Sunday, March 6, 2011

Movie Review: The King's Speech Directed by Tom Hooper

The King's Speech Directed by Tom Hooper
Cinema Release Date: February 2, 2011
With Colin Firth, Helena Bonham Carter, Derek Jacobi, more
Feature British, Australian, American. Genre: Historical, Biopic, Drama
Time: 01h58min Production Year: 2010
Distributor: Wild Bunch Distribution
Best Picture Oscar: Oscars / Academy Awards 2011 Edition No. 83

Winner announced (but deserved?) The last Oscars, "the speech of a King" by Tom Hooper has been hailed by French and U.S. press as one of the major films in this year. The story of a king of England who has difficulty in speaking due to a stutter, and who finds himself facing a unique Orthopaedic and ready to prepare to take his responsibilities as king and leader facing the entire nation at the dawn of a war that looks terrible and deadly for all.




For a historical film, this story seems perfectly appropriate. But fortunately it is covered by an excellent cast and beautiful music (Alexandre Desplat, one of the only major French composers alongside Morricone, Williams, Zimmer, Cosma ...) otherwise the whole would seem bland and far from show a real interest to the public. During two hours of film (about), we discover the secrets of power and personality of a king who is not untouchable he wants to believe. The ravages of the conventions and traditions are huge (the part about Edward's brother, George VI, King of England short aptly demonstrated ...)




A just king, lost, alone with a power failure and it cannot stop and has found support, a true friend who will help him become a king and a responsible leader of confidence, role requiring (A role reward) income is one of the most gifted English players of this decade (and has to wait for the next one to be justly rewarded), Colin Firth. A class royal style impeccable, sensitive and uncontrollable body movements at a time, its performance is incredible (it outperforms Jesse Eisenberg, the other big male performance of the last Oscars) and touching, you want to see it achieve its future King destiny and finally be considered by all.
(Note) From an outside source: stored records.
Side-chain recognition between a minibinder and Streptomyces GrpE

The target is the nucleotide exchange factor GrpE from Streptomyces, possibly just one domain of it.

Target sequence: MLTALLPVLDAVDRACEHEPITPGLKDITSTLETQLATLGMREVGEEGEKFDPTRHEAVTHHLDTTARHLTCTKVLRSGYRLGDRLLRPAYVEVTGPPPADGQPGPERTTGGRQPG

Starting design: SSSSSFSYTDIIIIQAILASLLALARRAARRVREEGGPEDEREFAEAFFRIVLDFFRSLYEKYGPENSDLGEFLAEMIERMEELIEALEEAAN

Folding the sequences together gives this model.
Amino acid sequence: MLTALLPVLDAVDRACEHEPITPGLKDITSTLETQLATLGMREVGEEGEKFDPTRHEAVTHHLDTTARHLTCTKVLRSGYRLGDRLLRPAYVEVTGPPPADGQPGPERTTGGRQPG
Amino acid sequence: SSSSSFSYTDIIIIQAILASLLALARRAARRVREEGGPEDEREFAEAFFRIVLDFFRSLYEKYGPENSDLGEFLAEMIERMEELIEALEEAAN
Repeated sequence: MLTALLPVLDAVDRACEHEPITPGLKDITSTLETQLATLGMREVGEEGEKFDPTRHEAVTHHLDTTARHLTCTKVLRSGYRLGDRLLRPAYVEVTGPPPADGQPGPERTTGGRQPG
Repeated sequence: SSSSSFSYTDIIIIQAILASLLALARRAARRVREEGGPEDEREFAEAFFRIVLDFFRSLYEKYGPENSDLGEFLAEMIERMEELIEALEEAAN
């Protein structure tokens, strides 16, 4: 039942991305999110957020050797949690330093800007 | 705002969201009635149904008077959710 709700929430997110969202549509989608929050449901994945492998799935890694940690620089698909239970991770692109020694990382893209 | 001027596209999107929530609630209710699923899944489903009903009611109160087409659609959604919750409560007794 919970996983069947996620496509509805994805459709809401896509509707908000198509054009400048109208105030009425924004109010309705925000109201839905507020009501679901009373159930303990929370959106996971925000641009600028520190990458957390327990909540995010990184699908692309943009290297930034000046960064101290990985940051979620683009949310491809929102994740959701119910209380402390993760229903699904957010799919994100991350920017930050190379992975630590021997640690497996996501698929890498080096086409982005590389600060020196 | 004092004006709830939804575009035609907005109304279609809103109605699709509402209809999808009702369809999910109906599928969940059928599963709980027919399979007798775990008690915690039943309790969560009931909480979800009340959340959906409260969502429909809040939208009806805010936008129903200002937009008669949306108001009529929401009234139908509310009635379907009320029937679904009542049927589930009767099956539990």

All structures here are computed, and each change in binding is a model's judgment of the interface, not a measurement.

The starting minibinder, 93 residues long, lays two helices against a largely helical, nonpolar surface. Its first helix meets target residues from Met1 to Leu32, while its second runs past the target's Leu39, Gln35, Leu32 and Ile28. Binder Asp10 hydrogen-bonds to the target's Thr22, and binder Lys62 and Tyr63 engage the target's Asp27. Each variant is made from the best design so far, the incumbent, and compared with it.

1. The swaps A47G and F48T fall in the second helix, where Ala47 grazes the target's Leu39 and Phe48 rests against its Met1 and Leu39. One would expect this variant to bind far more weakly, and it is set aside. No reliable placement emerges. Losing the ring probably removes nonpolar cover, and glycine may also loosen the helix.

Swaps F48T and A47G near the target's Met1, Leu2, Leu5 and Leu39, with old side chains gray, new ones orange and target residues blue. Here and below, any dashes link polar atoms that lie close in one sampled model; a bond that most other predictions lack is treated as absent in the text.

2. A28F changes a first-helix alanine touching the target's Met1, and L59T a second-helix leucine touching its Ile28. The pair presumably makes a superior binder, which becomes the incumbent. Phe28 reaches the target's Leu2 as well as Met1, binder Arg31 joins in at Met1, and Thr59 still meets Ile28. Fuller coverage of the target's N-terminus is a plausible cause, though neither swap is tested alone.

Geoffrey Rush is very good in Orthopaedic breaker of traditions and who will get his patients back to themselves to awaken their voice, and Helena Bonham Carter's different roles in her husband Tim Burton, more fragile than usual.

But the big flaw that taints the whole work is its director, Tom Hooper, totally overrated by critics who dare nothing, he uses what appears to be suitable to advance the story without real research . I do not see why when a film tackles a subject of time, everything has to be the former. The test with Sofia Coppola's "Marie Antoinette" (which I have not seen) was a first step, but Tom Hooper made film history back in time (Stronger than Doc Brown and his Delorean!) And brings it all the traditions that the scenario calls for break forward.

A beautiful film, but consisting largely interpreted and realized Ave boredom and simplicity, which prevents it from becoming a great movie.